LISTED ENTRIES
○ ○ ○ ○

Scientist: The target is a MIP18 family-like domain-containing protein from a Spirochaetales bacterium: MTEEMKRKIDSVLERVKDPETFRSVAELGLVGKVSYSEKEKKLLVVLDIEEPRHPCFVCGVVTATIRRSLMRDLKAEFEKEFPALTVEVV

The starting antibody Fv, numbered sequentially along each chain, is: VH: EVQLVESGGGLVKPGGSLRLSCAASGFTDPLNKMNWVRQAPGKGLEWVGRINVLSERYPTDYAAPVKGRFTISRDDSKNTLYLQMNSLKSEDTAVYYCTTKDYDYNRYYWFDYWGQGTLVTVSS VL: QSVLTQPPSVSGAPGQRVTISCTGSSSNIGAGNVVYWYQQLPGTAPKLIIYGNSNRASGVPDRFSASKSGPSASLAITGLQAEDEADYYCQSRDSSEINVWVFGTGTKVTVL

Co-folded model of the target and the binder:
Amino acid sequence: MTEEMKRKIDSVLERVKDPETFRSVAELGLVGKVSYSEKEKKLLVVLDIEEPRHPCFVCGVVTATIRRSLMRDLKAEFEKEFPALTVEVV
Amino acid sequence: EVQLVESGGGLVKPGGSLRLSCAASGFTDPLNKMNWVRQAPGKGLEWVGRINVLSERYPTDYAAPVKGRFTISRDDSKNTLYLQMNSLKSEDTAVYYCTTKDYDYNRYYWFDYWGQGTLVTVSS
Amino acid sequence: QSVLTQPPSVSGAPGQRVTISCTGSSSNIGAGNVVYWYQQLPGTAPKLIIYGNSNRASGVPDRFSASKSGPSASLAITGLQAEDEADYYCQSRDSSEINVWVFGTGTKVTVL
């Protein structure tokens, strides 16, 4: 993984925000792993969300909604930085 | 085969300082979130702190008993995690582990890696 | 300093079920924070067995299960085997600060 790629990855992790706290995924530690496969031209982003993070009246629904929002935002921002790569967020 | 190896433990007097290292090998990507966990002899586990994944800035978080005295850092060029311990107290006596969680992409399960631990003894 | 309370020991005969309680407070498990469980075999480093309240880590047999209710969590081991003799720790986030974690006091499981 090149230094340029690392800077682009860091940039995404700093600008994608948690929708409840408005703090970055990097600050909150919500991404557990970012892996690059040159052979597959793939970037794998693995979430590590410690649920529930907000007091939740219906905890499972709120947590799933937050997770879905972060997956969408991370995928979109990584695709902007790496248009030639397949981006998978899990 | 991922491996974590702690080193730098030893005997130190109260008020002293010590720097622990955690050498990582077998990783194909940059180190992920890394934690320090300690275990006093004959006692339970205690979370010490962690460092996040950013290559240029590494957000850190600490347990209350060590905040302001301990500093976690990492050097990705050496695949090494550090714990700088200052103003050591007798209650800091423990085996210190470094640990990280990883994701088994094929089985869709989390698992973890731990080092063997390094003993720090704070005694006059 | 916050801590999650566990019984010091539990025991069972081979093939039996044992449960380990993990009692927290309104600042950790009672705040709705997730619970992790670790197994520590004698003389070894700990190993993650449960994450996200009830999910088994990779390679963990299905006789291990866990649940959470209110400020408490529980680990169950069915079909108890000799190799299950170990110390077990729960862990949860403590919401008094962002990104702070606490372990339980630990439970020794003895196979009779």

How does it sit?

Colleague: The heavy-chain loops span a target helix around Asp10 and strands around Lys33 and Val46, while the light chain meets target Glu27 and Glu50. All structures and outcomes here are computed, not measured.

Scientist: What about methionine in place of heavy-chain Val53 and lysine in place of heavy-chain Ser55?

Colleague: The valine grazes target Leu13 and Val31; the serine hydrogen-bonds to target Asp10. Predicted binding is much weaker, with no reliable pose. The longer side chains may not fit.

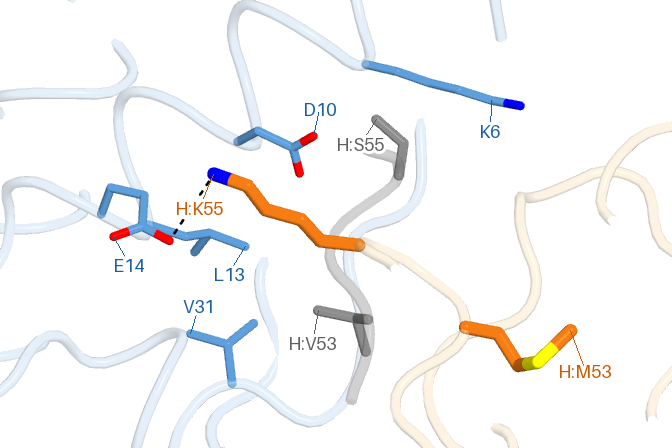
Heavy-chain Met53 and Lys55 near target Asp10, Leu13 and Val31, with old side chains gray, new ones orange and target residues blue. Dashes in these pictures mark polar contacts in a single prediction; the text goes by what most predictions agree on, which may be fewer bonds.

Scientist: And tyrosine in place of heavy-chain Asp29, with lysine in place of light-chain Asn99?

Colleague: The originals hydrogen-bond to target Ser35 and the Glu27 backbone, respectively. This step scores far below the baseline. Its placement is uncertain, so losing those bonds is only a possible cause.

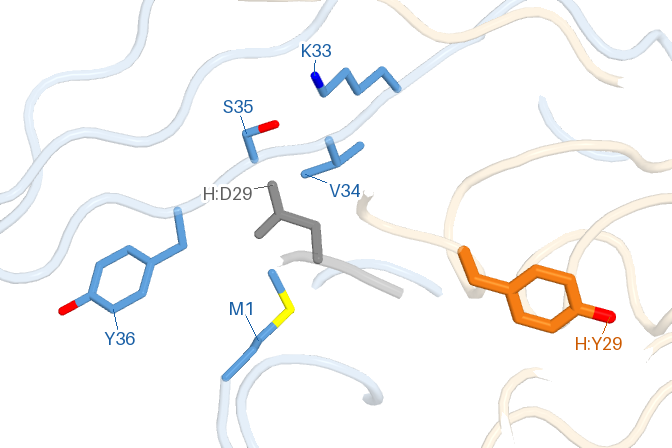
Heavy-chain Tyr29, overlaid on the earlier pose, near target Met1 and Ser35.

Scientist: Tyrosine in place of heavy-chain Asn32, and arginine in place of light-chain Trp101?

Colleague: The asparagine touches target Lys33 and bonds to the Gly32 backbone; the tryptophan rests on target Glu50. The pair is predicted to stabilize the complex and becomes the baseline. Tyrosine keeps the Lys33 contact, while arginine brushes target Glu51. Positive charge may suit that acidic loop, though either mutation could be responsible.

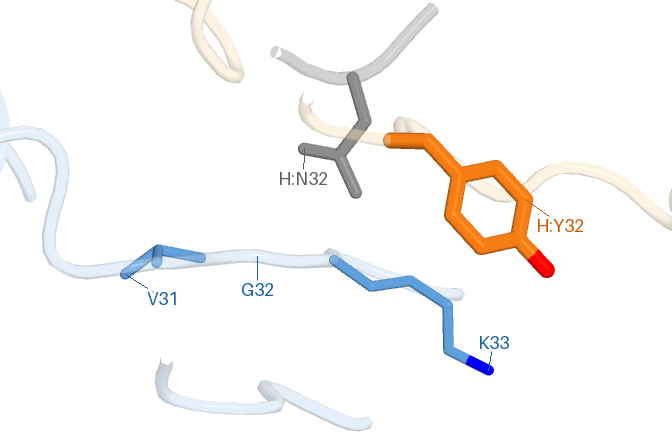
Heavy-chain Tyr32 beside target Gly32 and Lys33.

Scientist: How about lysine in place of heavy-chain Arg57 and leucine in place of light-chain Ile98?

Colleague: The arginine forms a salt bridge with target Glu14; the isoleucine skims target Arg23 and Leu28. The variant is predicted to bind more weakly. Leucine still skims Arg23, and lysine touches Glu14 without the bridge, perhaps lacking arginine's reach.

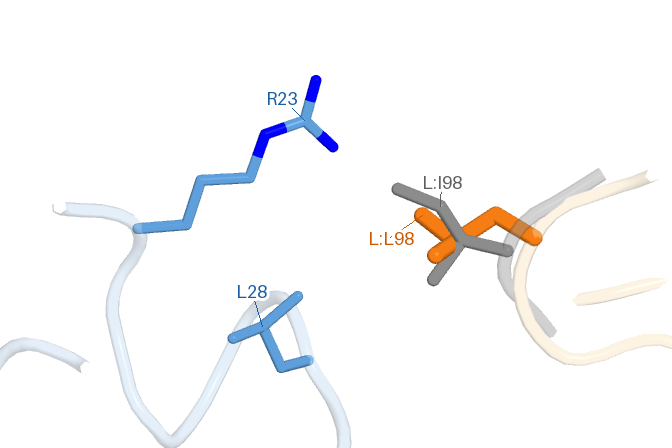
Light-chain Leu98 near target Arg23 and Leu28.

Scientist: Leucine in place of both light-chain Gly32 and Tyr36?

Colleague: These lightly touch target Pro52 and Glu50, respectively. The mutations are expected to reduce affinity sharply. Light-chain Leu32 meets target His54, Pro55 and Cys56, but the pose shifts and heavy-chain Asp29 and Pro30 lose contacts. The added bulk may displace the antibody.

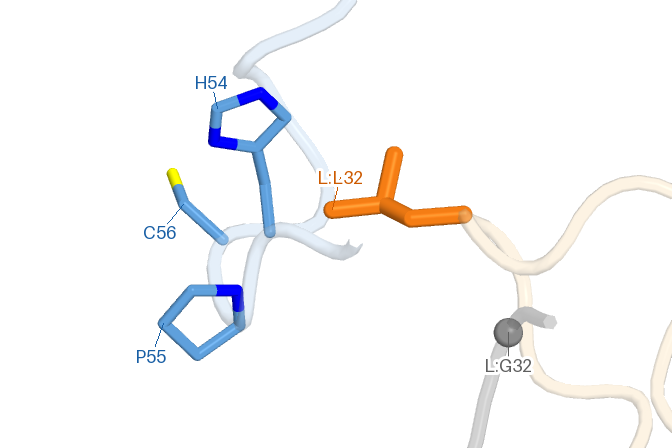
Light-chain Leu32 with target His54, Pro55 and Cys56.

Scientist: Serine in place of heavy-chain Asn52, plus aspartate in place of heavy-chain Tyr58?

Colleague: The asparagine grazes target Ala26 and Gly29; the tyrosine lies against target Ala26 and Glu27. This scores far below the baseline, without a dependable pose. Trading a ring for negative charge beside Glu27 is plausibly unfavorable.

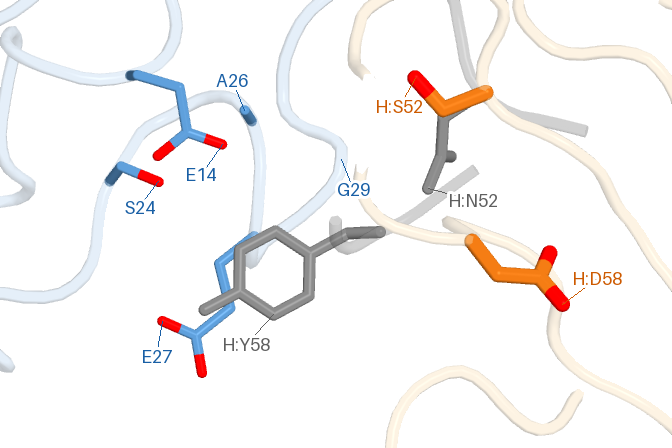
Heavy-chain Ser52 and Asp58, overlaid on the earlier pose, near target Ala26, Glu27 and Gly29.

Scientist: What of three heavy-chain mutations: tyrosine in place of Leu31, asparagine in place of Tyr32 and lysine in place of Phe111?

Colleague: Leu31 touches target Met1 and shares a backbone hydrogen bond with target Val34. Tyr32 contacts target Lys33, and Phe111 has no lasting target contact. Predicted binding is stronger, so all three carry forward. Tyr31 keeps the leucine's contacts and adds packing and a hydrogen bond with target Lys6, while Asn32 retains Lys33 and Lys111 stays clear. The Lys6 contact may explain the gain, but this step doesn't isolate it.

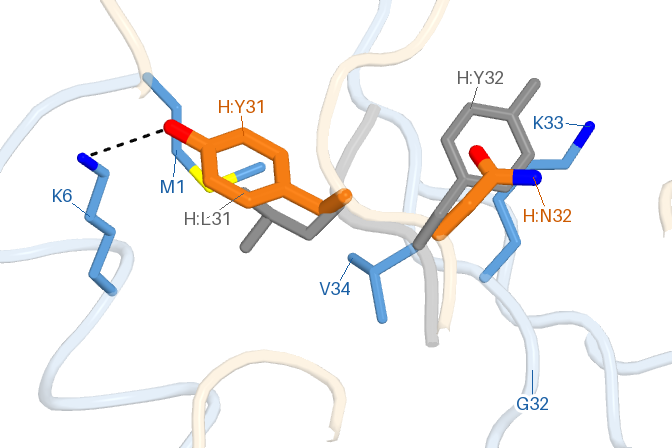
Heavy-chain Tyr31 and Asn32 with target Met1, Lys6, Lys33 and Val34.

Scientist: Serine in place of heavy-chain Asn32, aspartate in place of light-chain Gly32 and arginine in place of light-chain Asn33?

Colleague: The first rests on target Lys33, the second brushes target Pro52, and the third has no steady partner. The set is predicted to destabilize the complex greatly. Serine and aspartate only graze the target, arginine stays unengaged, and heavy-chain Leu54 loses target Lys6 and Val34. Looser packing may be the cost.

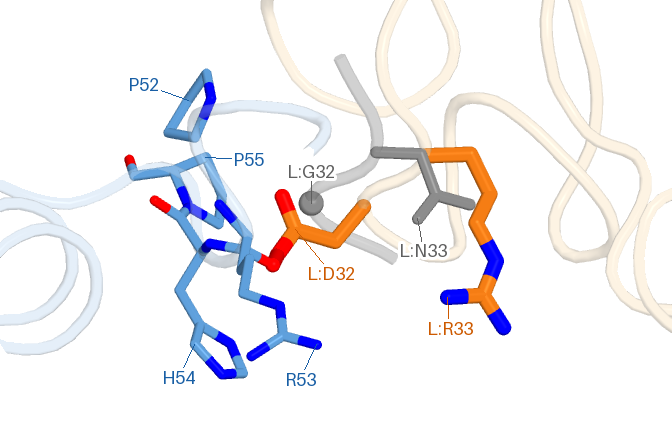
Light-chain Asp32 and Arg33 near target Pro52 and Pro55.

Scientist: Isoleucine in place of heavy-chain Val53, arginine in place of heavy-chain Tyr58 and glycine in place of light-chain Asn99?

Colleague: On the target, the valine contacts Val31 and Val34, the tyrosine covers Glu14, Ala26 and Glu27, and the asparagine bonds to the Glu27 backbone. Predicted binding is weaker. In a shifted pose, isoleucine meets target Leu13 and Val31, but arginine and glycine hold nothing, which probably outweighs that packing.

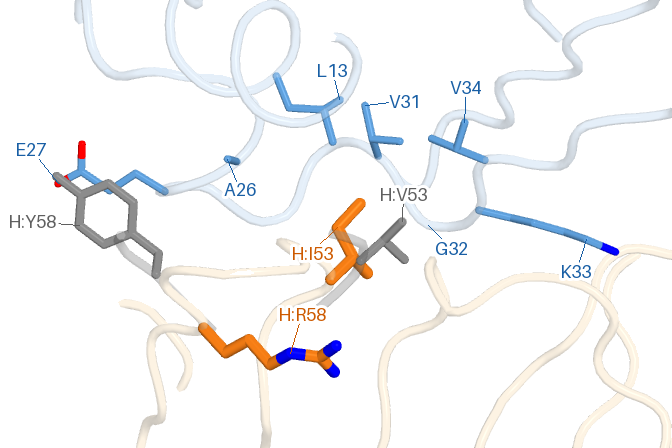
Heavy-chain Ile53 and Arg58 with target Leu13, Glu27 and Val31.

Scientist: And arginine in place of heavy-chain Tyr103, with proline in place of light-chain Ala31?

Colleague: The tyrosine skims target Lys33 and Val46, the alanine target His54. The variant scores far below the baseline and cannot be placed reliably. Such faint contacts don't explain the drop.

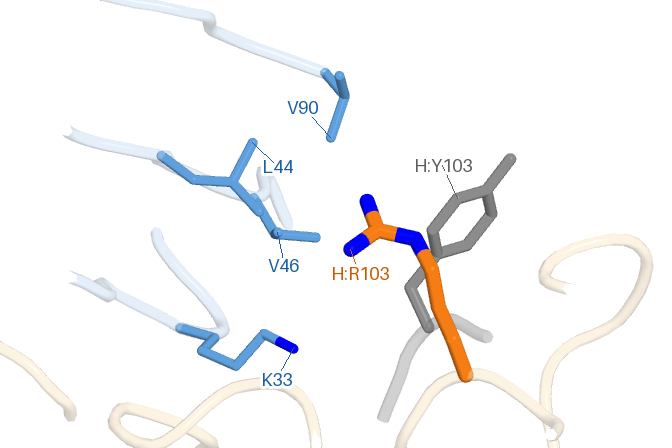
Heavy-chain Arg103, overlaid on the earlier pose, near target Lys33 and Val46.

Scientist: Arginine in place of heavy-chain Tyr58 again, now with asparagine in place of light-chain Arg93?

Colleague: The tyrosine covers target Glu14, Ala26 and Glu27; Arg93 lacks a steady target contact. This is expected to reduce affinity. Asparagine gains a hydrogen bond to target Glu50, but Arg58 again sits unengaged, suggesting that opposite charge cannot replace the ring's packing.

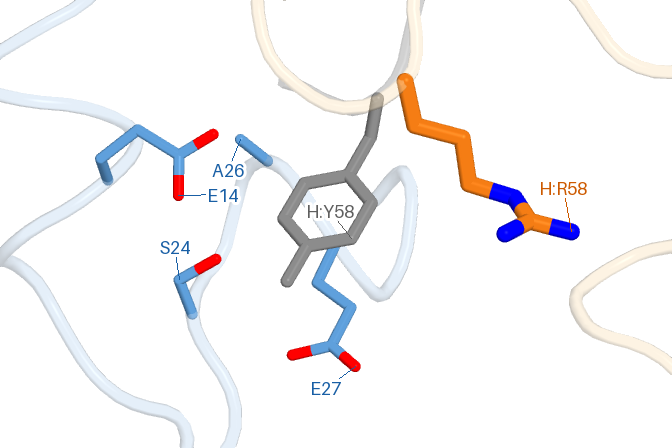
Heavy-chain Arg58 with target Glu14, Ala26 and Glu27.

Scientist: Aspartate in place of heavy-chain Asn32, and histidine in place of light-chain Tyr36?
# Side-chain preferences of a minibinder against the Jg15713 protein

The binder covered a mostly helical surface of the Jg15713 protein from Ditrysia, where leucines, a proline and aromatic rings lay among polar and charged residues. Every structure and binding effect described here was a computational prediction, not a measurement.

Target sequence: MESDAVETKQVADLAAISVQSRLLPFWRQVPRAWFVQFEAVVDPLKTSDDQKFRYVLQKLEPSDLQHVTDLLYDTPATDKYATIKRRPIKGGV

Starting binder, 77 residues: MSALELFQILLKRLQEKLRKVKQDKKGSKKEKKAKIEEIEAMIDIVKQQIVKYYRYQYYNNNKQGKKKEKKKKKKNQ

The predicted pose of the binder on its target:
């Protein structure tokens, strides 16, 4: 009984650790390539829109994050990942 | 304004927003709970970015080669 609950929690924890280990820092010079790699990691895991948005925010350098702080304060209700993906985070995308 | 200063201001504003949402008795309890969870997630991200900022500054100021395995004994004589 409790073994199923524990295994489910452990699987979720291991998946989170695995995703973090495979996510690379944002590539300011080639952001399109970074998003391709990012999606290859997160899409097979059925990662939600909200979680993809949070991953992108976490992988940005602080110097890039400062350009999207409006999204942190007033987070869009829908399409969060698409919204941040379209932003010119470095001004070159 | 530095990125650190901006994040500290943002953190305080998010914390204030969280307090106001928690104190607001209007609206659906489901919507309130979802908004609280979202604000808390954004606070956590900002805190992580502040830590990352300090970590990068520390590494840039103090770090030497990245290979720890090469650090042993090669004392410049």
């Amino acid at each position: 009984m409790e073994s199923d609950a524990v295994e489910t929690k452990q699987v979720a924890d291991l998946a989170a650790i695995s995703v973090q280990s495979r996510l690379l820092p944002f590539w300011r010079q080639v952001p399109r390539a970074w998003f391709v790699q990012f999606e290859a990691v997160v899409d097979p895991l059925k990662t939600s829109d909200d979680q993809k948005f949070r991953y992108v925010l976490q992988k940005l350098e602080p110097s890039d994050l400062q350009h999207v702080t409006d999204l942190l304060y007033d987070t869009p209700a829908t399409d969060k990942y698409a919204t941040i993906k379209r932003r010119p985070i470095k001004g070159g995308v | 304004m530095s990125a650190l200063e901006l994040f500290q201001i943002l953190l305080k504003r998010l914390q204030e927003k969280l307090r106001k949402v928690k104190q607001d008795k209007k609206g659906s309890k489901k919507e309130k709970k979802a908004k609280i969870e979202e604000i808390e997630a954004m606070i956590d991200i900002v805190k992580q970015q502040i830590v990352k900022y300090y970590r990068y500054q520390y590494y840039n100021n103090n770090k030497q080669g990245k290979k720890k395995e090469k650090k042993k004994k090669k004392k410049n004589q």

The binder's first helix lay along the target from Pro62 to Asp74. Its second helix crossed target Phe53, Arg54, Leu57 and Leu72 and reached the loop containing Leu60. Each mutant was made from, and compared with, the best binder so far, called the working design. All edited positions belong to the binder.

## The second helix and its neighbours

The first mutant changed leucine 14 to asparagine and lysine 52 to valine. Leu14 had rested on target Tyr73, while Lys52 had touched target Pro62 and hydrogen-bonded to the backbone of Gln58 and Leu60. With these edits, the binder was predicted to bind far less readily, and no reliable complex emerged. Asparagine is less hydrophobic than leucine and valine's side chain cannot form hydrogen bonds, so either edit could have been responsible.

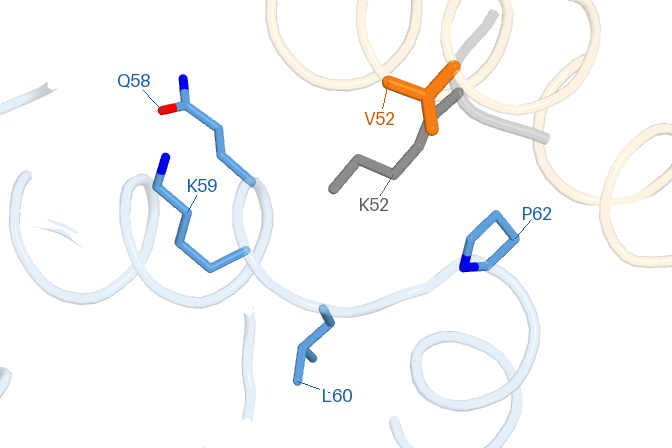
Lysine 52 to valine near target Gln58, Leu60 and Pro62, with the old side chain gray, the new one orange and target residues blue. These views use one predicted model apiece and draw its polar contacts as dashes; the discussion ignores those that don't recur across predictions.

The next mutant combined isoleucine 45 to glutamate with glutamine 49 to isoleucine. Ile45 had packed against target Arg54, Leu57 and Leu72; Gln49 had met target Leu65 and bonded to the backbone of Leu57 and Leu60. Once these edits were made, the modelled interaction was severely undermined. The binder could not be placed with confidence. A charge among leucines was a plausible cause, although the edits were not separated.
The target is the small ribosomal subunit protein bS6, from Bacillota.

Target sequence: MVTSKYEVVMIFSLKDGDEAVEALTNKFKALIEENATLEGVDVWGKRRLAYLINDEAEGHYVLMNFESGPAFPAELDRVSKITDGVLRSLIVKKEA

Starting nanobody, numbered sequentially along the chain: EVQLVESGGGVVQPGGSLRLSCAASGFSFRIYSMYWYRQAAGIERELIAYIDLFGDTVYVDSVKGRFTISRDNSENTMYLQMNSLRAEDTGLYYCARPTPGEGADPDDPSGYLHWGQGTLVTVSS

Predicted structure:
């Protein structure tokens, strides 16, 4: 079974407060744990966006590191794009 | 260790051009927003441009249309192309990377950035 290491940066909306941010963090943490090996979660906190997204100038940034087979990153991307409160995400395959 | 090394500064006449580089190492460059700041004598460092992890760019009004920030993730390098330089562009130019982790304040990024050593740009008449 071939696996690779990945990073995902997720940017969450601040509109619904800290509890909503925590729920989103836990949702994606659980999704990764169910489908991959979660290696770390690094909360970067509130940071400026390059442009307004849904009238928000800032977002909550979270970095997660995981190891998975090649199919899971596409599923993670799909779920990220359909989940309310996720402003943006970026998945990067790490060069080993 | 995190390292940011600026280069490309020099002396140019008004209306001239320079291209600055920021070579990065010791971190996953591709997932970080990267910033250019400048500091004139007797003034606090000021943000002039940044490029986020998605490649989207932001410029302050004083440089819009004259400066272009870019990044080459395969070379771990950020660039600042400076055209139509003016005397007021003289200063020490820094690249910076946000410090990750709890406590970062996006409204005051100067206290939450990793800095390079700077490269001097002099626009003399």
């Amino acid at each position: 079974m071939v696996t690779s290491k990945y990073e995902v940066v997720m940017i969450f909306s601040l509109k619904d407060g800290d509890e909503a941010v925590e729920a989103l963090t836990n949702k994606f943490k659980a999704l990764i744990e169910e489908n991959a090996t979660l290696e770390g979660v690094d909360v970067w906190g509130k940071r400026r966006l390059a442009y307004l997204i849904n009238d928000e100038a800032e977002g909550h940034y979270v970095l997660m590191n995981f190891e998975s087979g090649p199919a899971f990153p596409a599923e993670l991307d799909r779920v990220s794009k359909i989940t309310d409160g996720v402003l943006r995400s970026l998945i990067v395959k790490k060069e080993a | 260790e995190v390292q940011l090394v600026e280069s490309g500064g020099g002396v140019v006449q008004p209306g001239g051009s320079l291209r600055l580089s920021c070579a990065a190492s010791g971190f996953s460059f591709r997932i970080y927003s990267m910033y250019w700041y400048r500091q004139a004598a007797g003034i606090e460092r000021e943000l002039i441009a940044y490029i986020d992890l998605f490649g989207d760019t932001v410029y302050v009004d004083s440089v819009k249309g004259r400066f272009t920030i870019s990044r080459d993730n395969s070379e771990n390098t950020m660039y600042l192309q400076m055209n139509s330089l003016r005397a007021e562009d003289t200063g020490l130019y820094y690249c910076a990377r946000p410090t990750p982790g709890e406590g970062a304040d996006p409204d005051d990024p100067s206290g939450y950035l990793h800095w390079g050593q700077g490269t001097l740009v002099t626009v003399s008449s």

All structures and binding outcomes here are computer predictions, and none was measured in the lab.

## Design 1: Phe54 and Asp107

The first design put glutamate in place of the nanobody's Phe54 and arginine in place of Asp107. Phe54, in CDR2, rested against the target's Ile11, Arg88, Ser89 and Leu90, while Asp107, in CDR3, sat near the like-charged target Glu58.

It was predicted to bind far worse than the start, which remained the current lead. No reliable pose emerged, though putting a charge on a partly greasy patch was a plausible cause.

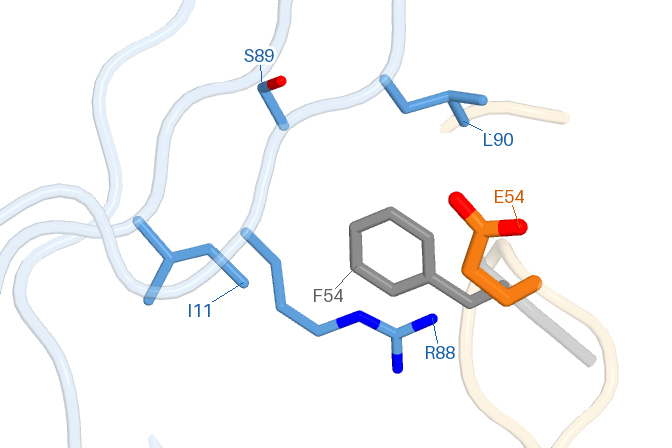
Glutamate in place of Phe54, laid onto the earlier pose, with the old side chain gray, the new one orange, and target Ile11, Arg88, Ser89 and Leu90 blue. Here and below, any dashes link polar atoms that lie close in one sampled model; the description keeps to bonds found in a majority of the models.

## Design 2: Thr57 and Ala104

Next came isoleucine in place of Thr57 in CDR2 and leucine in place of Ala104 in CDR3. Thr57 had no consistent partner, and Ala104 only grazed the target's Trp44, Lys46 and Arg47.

○ ○ ○ ○

TASK GOAL
Starting at the line that contains "Colleague: The first" and ending at the line that contains "# Side-chain preferences", transcribe the material above exactly, excluding pictures.

SOLUTION FOR THIS PROBLEM
Colleague: The first rests on target Lys33, the second brushes target Pro52, and the third has no steady partner. The set is predicted to destabilize the complex greatly. Serine and aspartate only graze the target, arginine stays unengaged, and heavy-chain Leu54 loses target Lys6 and Val34. Looser packing may be the cost.

Light-chain Asp32 and Arg33 near target Pro52 and Pro55.

Scientist: Isoleucine in place of heavy-chain Val53, arginine in place of heavy-chain Tyr58 and glycine in place of light-chain Asn99?

Colleague: On the target, the valine contacts Val31 and Val34, the tyrosine covers Glu14, Ala26 and Glu27, and the asparagine bonds to the Glu27 backbone. Predicted binding is weaker. In a shifted pose, isoleucine meets target Leu13 and Val31, but arginine and glycine hold nothing, which probably outweighs that packing.

Heavy-chain Ile53 and Arg58 with target Leu13, Glu27 and Val31.

Scientist: And arginine in place of heavy-chain Tyr103, with proline in place of light-chain Ala31?

Colleague: The tyrosine skims target Lys33 and Val46, the alanine target His54. The variant scores far below the baseline and cannot be placed reliably. Such faint contacts don't explain the drop.

Heavy-chain Arg103, overlaid on the earlier pose, near target Lys33 and Val46.

Scientist: Arginine in place of heavy-chain Tyr58 again, now with asparagine in place of light-chain Arg93?

Colleague: The tyrosine covers target Glu14, Ala26 and Glu27; Arg93 lacks a steady target contact. This is expected to reduce affinity. Asparagine gains a hydrogen bond to target Glu50, but Arg58 again sits unengaged, suggesting that opposite charge cannot replace the ring's packing.

Heavy-chain Arg58 with target Glu14, Ala26 and Glu27.

Scientist: Aspartate in place of heavy-chain Asn32, and histidine in place of light-chain Tyr36?
# Side-chain preferences of a minibinder against the Jg15713 protein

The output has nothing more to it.